At the July 20 school board meeting in which Chino Valley approved the parental notification policy, Thurmond, the state superintendent, spoke against it. He asked the board to think of the higher risk of suicide among LGBTQ youths. He got a boisterous mix of cheers and boos from the audience.
Shaw, the board president, responded: “We’re here because of people like you. You’re in Sacramento, proposing things that pervert children.”
When Thurmond tried to continue speaking past his allotted time as the crowd got increasingly raucous, four uniformed district security guards escorted him out of the room.

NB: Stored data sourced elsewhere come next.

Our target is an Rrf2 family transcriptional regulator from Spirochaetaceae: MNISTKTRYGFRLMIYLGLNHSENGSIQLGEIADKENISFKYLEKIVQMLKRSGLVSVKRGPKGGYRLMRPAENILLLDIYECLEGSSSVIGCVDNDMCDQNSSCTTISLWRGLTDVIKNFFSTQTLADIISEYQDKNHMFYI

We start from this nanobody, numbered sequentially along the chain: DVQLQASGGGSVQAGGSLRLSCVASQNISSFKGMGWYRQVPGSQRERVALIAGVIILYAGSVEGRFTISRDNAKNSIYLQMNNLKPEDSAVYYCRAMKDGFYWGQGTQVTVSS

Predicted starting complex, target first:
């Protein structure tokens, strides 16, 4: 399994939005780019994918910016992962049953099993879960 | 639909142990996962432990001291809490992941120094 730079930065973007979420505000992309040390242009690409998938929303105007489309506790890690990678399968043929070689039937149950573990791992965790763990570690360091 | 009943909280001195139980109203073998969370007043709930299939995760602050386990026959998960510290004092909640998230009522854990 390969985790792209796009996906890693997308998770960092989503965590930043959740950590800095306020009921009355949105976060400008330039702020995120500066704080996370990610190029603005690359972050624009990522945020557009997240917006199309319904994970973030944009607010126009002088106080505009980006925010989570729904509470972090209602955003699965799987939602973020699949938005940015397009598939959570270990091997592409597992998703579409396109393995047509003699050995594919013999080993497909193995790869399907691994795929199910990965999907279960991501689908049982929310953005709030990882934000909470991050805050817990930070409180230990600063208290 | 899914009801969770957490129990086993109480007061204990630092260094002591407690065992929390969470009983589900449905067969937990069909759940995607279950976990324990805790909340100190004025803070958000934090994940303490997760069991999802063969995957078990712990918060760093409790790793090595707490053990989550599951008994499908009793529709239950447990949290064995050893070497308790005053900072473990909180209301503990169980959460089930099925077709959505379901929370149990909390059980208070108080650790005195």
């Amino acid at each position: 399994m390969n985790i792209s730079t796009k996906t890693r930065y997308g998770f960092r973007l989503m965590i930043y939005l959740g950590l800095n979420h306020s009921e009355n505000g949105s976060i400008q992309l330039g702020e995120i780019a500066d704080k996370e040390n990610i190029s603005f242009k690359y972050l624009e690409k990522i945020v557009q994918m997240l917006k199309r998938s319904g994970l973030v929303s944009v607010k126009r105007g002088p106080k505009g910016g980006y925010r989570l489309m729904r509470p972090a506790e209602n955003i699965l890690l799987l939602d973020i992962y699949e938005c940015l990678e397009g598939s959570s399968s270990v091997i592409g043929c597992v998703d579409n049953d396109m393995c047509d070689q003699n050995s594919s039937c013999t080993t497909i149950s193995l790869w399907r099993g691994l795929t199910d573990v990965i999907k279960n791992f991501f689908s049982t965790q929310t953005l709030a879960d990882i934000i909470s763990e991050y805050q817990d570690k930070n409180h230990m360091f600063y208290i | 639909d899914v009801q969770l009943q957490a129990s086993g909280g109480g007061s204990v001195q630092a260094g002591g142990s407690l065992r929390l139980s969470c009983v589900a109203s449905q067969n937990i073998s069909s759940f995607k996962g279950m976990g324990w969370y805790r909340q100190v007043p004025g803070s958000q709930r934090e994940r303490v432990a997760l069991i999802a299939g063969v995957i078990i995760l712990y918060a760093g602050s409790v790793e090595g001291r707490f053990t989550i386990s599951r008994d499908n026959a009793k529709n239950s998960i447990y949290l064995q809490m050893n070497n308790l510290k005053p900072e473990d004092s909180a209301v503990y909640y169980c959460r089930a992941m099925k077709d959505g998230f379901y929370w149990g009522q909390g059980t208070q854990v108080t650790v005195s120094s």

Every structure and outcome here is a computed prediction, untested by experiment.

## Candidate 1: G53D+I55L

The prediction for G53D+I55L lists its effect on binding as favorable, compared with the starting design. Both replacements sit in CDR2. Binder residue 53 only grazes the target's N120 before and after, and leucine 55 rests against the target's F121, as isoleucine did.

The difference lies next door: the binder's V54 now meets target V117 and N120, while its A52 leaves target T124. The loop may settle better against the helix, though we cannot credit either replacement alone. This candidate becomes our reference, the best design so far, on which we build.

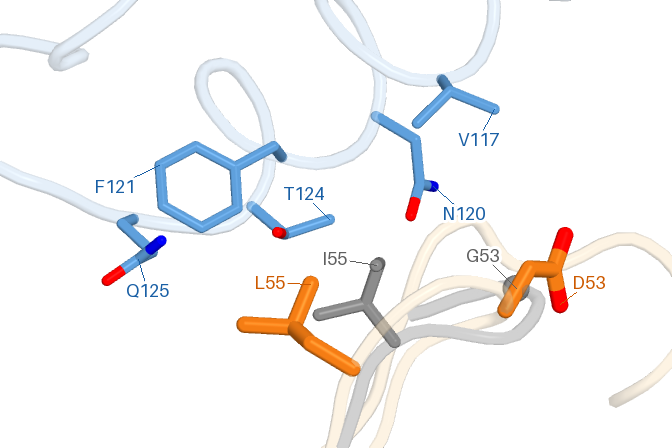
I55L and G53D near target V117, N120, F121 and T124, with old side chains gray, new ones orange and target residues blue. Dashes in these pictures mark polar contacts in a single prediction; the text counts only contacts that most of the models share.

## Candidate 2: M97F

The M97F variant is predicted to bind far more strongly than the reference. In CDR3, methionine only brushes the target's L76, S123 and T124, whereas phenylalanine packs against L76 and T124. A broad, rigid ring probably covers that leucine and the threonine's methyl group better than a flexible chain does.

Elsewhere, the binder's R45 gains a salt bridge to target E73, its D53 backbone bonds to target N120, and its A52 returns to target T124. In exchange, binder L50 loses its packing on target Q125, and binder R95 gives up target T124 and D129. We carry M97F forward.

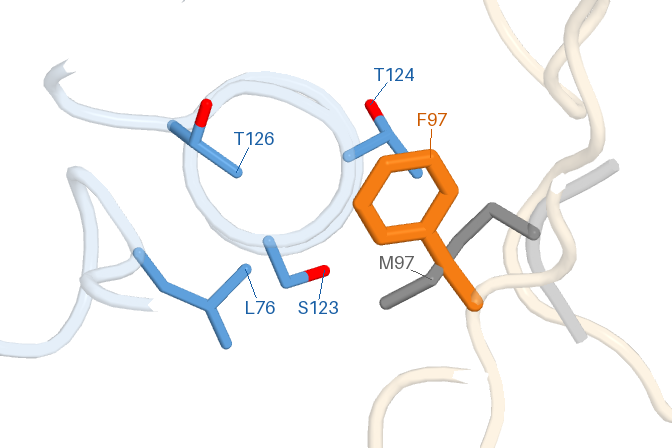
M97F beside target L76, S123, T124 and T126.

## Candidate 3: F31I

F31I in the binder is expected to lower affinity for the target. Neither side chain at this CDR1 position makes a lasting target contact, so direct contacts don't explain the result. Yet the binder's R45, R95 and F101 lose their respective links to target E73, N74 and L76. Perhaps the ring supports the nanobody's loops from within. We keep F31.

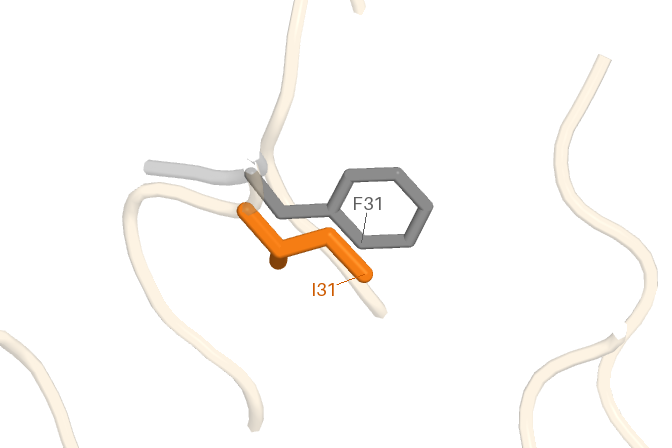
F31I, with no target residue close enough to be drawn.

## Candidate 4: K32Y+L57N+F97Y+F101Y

In an interview, Shaw said she sees her role as pushing back against state officials who are trying to control her community.

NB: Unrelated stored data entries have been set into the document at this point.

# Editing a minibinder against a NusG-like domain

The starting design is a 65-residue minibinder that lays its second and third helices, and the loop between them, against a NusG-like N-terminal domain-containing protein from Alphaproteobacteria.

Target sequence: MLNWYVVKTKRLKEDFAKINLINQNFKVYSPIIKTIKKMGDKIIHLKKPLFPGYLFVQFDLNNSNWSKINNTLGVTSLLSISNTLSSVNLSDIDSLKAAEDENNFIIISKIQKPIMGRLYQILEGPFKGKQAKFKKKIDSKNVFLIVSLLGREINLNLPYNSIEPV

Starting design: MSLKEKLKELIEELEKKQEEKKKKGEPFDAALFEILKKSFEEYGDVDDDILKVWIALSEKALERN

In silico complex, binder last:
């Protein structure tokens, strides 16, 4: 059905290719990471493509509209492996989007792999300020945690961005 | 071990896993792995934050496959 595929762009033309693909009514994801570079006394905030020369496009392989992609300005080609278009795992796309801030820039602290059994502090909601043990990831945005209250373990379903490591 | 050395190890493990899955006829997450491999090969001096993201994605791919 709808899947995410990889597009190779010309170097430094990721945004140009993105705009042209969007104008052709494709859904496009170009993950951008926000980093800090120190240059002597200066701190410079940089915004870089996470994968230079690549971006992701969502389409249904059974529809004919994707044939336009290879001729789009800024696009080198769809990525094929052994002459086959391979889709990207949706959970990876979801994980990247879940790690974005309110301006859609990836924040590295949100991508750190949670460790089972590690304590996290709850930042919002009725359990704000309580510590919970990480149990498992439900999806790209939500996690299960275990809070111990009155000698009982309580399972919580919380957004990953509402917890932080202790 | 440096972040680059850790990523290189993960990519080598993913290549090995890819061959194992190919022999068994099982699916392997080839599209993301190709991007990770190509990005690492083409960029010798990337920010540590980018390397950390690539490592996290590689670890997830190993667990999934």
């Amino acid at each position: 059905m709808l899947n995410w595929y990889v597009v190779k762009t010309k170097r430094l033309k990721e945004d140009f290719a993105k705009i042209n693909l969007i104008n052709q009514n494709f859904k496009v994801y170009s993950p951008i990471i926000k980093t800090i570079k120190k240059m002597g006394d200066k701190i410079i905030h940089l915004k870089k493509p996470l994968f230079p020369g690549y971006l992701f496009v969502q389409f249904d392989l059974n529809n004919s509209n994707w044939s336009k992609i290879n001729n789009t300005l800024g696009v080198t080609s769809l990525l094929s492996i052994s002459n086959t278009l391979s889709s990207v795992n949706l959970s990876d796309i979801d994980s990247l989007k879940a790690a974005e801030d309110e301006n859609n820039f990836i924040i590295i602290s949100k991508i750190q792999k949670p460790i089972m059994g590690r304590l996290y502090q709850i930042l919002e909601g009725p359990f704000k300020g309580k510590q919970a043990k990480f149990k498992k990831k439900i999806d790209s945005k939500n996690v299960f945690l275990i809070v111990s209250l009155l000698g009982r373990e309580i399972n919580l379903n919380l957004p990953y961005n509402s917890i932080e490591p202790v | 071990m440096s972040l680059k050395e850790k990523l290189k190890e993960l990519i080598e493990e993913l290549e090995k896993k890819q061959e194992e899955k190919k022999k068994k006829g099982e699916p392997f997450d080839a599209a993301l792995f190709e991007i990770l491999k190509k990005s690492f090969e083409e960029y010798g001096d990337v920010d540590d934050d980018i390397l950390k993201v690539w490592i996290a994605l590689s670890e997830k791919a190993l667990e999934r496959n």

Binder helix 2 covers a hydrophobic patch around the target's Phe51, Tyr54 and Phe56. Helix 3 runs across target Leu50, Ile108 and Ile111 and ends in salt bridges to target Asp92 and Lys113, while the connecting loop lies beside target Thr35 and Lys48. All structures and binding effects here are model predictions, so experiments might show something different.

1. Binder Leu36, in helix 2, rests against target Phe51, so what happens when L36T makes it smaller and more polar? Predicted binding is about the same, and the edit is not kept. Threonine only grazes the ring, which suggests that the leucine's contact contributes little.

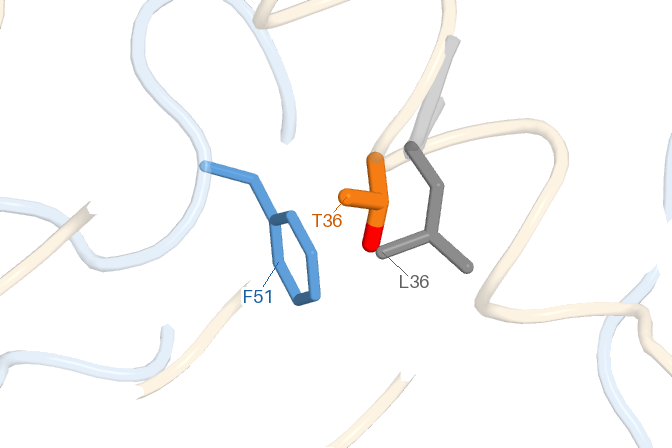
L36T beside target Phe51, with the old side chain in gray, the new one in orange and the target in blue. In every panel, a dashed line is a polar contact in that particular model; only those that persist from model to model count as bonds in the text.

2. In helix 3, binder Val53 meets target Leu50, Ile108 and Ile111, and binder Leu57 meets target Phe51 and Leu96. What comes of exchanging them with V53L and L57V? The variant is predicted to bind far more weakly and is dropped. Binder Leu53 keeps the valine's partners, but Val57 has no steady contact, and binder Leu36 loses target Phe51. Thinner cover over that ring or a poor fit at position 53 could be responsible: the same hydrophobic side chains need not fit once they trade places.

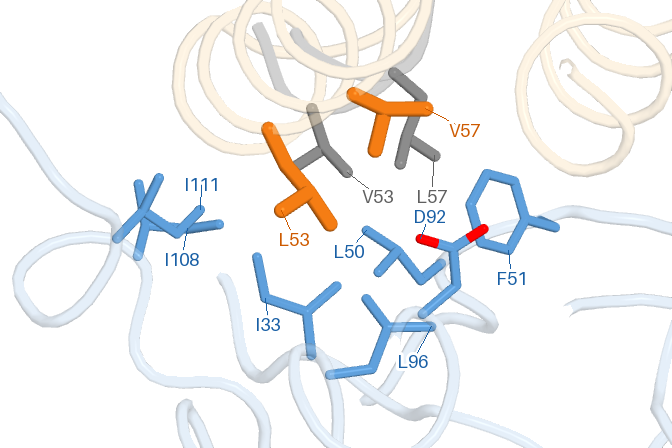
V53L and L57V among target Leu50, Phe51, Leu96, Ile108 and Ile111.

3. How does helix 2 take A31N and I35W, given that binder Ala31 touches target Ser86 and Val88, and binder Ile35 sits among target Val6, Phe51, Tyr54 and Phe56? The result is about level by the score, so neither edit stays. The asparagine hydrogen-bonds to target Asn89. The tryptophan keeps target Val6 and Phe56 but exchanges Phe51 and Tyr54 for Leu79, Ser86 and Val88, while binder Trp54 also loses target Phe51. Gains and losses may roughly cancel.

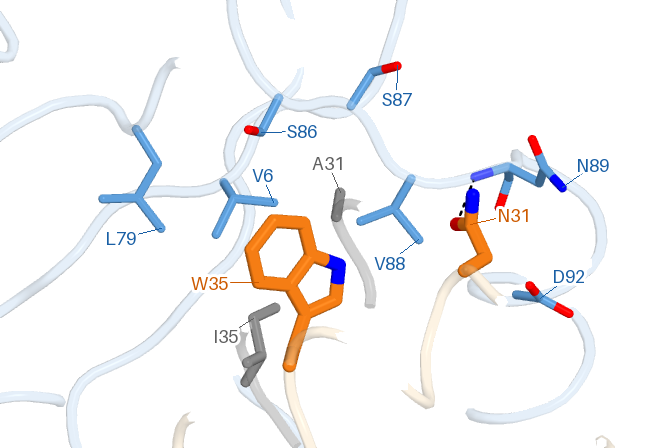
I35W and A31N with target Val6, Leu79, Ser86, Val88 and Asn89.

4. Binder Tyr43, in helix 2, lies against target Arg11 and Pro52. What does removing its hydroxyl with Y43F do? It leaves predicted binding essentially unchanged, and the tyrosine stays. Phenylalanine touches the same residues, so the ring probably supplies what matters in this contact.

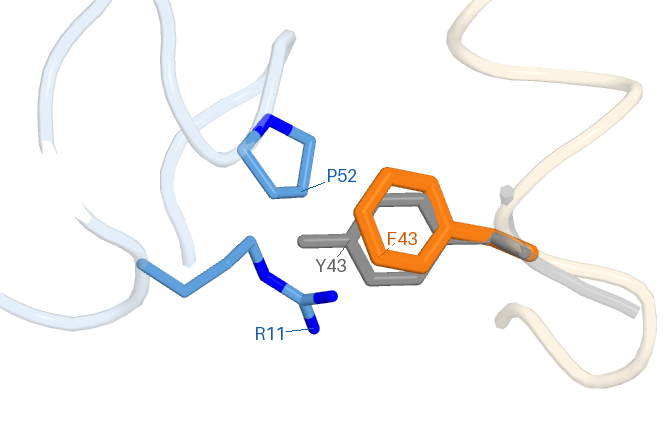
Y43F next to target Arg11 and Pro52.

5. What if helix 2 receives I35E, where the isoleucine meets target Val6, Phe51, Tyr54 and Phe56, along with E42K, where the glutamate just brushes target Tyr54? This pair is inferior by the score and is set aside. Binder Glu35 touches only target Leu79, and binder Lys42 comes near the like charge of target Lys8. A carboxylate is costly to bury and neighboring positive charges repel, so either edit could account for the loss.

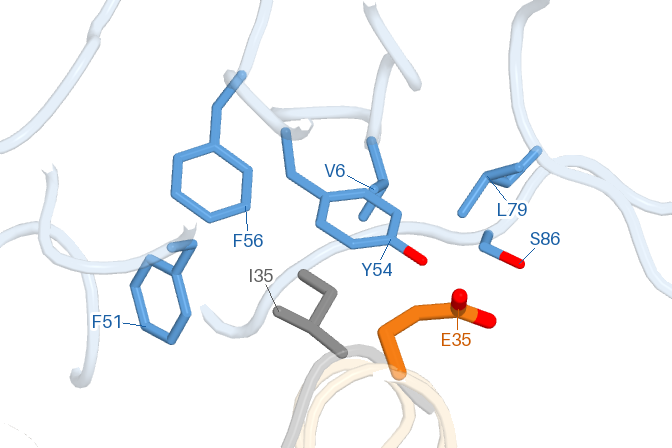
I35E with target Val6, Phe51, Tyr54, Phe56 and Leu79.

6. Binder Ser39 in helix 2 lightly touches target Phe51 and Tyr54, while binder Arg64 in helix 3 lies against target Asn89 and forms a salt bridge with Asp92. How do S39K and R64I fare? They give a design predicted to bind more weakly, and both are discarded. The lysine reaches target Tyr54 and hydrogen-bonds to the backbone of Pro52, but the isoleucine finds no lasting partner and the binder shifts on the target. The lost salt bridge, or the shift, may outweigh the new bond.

“I’d rather us not be in this fight, but I’m also one that will not back down from this fight,” she said.
Thurmond said he went to Chino Valley because students had contacted his office and said they were scared that the board policies would create an unsafe environment for them.
“I was a school board member — I believe in local control,” Thurmond said in a phone interview this week. “But local control doesn’t give you the right to mistreat students or anyone else.”

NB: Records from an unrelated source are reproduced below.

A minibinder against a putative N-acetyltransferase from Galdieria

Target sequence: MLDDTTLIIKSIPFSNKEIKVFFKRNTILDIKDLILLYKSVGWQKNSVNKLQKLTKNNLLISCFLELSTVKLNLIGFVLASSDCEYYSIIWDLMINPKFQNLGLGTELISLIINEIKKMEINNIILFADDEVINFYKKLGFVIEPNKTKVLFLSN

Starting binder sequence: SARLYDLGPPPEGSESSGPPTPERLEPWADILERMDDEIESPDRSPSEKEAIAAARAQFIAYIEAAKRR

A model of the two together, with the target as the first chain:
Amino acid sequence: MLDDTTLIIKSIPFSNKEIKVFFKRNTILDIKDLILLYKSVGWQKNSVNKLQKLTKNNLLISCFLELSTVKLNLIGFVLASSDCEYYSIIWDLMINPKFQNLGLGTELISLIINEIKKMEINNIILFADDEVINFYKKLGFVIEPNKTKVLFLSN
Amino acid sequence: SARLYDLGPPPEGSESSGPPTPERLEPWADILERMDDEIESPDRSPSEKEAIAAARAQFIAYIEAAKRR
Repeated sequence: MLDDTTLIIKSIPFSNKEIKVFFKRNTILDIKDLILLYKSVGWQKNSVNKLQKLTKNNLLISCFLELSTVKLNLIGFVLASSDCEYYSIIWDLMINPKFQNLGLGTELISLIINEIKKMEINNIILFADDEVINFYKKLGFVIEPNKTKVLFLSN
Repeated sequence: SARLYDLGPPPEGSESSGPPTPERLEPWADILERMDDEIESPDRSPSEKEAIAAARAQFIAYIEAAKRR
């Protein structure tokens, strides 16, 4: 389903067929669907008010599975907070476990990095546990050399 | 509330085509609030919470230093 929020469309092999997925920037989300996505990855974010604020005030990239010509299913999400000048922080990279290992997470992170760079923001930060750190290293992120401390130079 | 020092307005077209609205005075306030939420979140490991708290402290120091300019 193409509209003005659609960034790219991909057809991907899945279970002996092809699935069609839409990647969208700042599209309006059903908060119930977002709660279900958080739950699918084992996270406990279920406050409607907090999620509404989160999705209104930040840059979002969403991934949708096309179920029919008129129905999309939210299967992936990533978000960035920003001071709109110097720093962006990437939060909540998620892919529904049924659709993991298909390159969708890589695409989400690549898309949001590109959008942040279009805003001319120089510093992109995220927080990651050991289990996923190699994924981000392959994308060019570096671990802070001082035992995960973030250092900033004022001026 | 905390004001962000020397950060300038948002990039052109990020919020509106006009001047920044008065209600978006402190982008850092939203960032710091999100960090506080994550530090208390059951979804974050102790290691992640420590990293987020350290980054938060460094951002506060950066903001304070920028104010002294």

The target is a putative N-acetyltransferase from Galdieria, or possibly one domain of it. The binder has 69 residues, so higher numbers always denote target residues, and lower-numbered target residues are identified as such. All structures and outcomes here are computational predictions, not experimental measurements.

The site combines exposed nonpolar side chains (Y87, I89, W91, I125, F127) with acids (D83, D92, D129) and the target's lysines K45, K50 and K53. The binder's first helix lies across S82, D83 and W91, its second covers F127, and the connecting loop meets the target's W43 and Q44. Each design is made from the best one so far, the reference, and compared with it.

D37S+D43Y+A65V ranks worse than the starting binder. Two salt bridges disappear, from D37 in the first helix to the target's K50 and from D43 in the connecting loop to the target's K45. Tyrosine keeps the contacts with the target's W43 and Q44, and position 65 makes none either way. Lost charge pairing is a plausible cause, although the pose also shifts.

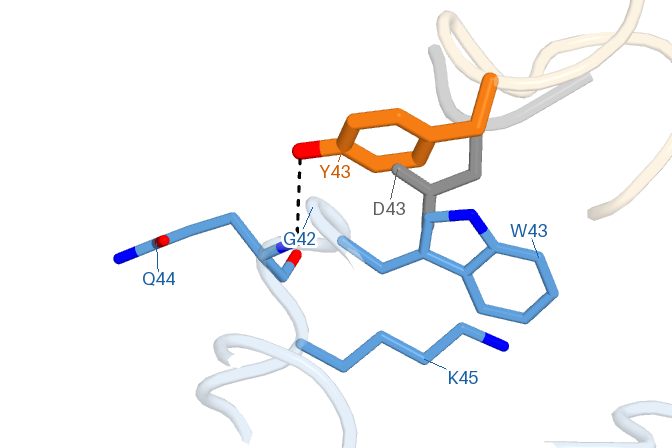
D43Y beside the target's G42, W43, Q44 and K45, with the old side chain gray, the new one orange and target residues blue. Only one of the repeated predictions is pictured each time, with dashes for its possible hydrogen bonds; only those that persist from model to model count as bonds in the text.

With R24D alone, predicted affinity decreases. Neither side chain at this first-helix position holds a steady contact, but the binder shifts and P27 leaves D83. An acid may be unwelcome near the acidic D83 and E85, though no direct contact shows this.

Thurmond said the California Department of Education will file an amicus brief in support of Bonta’s suit.
How conservatives are changing education
After Chino Valley passed its parental notification policy, which remains in place, the Coalition for Parental Rights, made up of right-wing advocates and activist groups, held webinars for other school board members about passing similar rules in their districts, emails obtained by NBC News through an open records request show. The coalition said Chino Valley used its model policy, which Shaw confirmed.
The boards of the Temecula Valley Unified School District and the Murrieta Valley Unified School District, both in Southern California, passed similar measures last month.
Temecula Valley, whose board also opposed materials mentioning Harvey Milk, backed down after Newsom threatened a fine. Now, the state Education Department is investigating complaints alleging that school board members “engaged in discriminatory practices towards students,” Thurmond said. The department said it couldn’t share additional details; the investigation is expected to be completed this fall.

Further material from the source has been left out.